**Work to complete**
Every line below that has the string "What" needs to be copied.

(Extracted entries begins)

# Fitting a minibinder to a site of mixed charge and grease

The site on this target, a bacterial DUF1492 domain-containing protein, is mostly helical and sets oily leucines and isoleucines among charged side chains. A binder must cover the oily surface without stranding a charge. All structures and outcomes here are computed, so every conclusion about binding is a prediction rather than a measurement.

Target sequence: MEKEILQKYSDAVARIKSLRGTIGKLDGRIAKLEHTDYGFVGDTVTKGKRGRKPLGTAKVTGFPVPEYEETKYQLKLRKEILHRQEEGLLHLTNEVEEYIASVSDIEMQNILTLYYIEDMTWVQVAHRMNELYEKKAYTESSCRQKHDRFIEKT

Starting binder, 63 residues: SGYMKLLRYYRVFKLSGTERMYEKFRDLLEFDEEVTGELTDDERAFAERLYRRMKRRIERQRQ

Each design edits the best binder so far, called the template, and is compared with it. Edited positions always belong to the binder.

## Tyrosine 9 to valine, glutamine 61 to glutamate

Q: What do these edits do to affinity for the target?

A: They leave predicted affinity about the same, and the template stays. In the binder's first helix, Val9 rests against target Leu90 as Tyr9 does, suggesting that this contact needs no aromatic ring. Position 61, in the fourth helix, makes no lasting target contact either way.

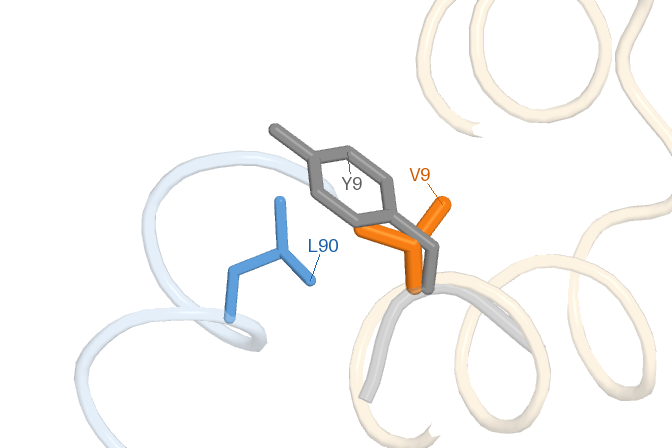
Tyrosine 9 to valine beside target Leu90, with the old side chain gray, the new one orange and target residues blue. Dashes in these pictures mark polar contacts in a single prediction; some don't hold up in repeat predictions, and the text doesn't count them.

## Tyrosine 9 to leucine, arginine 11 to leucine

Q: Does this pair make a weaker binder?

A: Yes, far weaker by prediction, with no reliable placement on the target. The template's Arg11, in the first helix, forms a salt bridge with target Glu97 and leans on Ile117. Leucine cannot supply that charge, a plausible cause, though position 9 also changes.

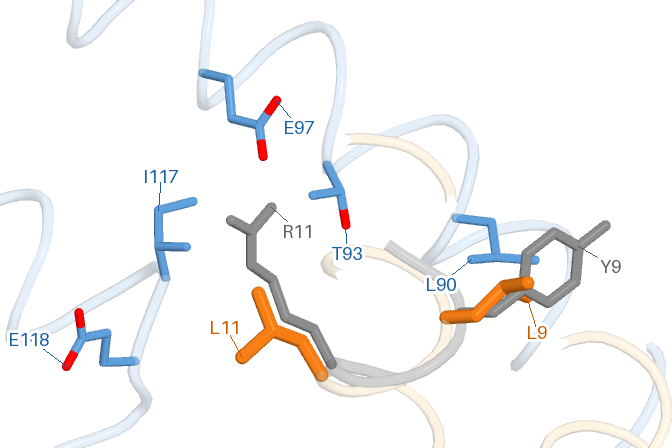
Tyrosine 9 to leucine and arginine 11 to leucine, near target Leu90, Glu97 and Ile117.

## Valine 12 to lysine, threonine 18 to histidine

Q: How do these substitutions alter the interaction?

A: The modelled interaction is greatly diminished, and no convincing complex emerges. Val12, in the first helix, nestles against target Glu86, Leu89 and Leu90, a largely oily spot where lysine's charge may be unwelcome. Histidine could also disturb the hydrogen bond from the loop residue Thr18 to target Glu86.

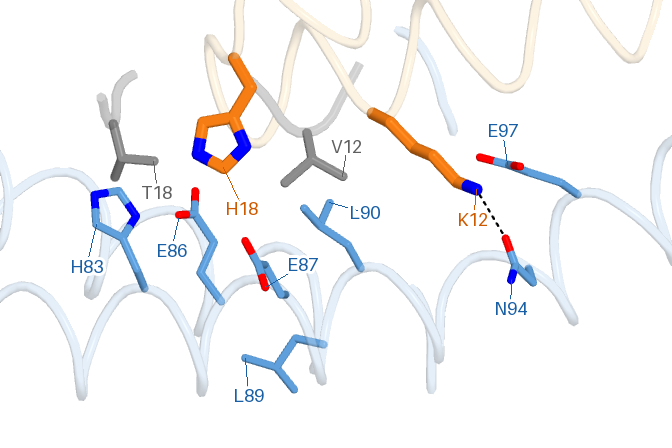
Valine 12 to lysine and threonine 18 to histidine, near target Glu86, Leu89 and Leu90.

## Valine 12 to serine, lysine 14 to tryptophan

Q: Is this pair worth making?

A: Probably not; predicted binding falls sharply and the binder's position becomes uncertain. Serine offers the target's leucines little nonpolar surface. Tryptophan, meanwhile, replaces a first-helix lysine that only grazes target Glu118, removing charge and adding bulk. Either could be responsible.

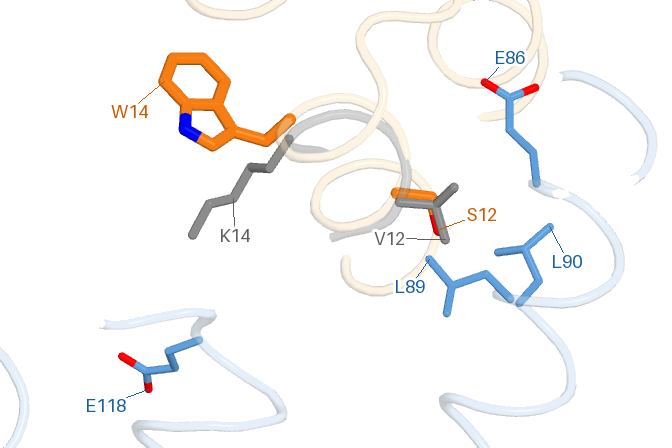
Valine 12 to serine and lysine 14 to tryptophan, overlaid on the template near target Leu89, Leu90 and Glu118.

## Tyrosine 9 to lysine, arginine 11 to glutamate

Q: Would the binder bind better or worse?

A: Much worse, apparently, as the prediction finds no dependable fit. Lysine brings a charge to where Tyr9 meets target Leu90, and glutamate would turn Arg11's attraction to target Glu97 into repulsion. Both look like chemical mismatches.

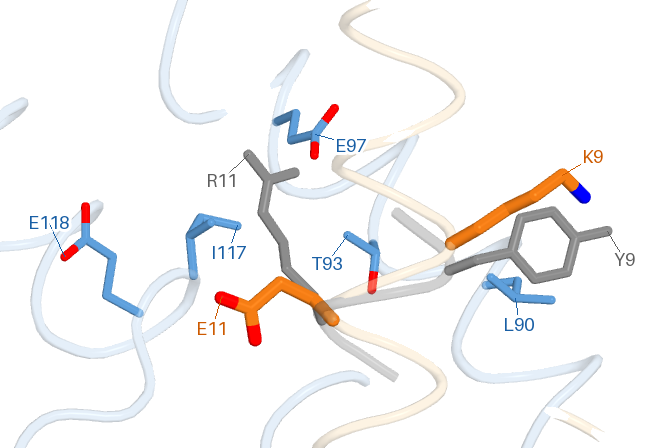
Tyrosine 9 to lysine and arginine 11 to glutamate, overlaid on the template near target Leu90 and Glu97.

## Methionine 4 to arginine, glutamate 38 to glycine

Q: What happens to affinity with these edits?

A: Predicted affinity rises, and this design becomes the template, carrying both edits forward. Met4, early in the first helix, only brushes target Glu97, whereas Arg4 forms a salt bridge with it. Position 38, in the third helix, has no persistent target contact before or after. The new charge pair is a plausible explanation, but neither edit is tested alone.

(Extracted entries ends)

**Task answer**
Q: What do these edits do to affinity for the target?
Q: What happens to affinity with these edits?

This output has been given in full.